David Streitfeld (via NYT/ AFR) | April 22, 2013
Several professors at Texas A&M University know whether students are reading their textbooks thanks to Silicon Valley start-up, CourseSmart.

"The possibilities of harm are ­tremendous if teachers are naïve enough to think these scores mean anything for the vast majority of students," Professor Dede says.

CourseSmart says the data it is collecting now is a beginning. "We'll ultimately show how the student traverses the book," Devine says. "There's a correlation and causality between engagement and success."

There is also correlation, the students are learning, between perception and success.

Hillary Torres, a senior, is a good student with a low engagement index, probably because she is taking notes into a computer file not being tracked.
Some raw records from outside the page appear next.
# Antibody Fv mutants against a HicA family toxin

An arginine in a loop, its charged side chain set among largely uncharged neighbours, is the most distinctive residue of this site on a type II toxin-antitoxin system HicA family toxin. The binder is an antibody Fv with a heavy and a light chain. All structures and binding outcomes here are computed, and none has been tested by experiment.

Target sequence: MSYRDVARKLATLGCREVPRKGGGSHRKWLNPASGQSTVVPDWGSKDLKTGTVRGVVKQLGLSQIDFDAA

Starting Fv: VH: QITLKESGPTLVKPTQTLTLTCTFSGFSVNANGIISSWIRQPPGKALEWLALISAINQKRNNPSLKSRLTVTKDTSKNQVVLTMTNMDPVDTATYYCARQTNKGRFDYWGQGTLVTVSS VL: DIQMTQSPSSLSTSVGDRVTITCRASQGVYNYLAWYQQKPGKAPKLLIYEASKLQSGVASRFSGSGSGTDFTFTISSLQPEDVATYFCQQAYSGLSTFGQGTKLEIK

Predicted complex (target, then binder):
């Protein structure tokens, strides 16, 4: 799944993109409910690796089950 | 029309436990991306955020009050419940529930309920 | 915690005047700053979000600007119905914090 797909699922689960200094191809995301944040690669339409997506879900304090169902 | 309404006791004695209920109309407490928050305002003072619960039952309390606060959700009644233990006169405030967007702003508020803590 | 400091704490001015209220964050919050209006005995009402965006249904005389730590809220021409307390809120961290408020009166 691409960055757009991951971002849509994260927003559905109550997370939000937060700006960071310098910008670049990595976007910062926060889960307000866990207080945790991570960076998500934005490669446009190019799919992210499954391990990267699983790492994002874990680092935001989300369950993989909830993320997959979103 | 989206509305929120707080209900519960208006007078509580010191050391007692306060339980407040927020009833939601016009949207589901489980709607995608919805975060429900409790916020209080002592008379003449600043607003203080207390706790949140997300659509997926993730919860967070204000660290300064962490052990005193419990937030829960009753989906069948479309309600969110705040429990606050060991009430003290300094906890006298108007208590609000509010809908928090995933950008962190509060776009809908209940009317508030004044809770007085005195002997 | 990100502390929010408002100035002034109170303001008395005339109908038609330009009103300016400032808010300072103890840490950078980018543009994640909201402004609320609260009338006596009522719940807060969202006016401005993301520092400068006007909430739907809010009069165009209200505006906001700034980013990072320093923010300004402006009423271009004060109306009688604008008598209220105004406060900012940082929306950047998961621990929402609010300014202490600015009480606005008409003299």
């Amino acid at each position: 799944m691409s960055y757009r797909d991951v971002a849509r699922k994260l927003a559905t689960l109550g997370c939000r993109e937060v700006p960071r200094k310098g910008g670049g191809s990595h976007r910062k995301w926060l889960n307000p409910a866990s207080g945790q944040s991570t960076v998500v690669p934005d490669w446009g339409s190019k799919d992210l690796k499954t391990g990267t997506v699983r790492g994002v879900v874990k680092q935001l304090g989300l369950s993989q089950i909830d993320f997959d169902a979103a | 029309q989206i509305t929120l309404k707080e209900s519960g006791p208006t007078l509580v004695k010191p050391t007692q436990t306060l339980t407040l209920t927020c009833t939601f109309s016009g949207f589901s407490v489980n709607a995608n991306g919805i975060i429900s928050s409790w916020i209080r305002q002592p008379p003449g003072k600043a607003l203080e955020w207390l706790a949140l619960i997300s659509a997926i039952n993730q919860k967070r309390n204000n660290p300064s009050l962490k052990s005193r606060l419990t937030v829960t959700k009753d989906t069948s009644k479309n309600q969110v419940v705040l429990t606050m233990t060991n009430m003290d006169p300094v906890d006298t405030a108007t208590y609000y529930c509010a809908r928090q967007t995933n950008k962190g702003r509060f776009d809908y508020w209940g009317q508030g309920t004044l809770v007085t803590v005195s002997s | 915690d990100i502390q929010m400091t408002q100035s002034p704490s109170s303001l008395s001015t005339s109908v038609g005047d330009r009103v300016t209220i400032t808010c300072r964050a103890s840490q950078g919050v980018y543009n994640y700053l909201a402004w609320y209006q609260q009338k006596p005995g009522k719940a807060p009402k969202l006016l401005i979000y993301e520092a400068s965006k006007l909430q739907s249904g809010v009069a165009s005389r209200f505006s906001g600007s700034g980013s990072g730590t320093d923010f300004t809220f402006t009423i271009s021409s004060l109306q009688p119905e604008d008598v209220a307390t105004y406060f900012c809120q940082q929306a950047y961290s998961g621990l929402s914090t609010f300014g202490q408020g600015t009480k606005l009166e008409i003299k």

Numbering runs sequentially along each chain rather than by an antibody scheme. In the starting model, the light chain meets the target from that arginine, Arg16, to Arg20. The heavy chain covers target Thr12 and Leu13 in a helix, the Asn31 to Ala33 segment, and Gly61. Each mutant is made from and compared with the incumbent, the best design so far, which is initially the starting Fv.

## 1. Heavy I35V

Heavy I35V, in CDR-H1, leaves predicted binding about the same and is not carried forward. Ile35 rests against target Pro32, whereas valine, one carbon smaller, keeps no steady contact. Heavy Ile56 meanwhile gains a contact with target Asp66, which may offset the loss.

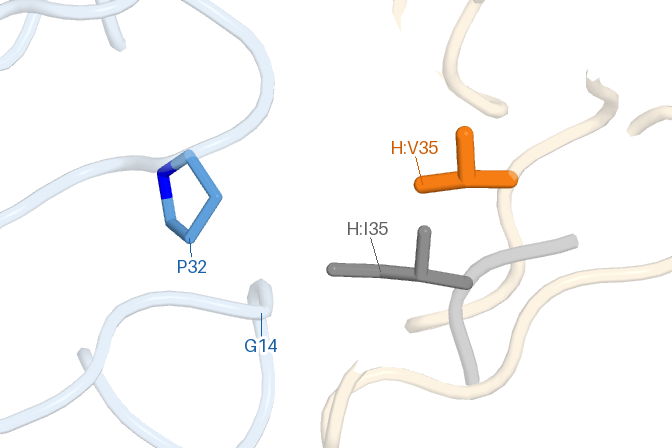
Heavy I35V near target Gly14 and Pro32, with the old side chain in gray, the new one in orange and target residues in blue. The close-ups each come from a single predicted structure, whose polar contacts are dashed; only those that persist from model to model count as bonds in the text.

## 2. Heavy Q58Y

This could be a problem; she is a member of the Society for Human Resource Management, whose local chapter is advised by Mr Guardia.

"If he looks and sees, 'Hillary is not really reading as much as I thought', does that give him a negative image of me?" she said. "His opinion really matters. Maybe I need to change my study habits."

After two months of using the system, Guardia is coming to some conclusions of his own. His students generally are scoring well on tests and assignments. In the old days, that might have reassured him but their engagement indexes are low.

"Maybe the course is too easy and I need to challenge them a bit more," Guardia says. "Or maybe the textbooks are not as good as I thought."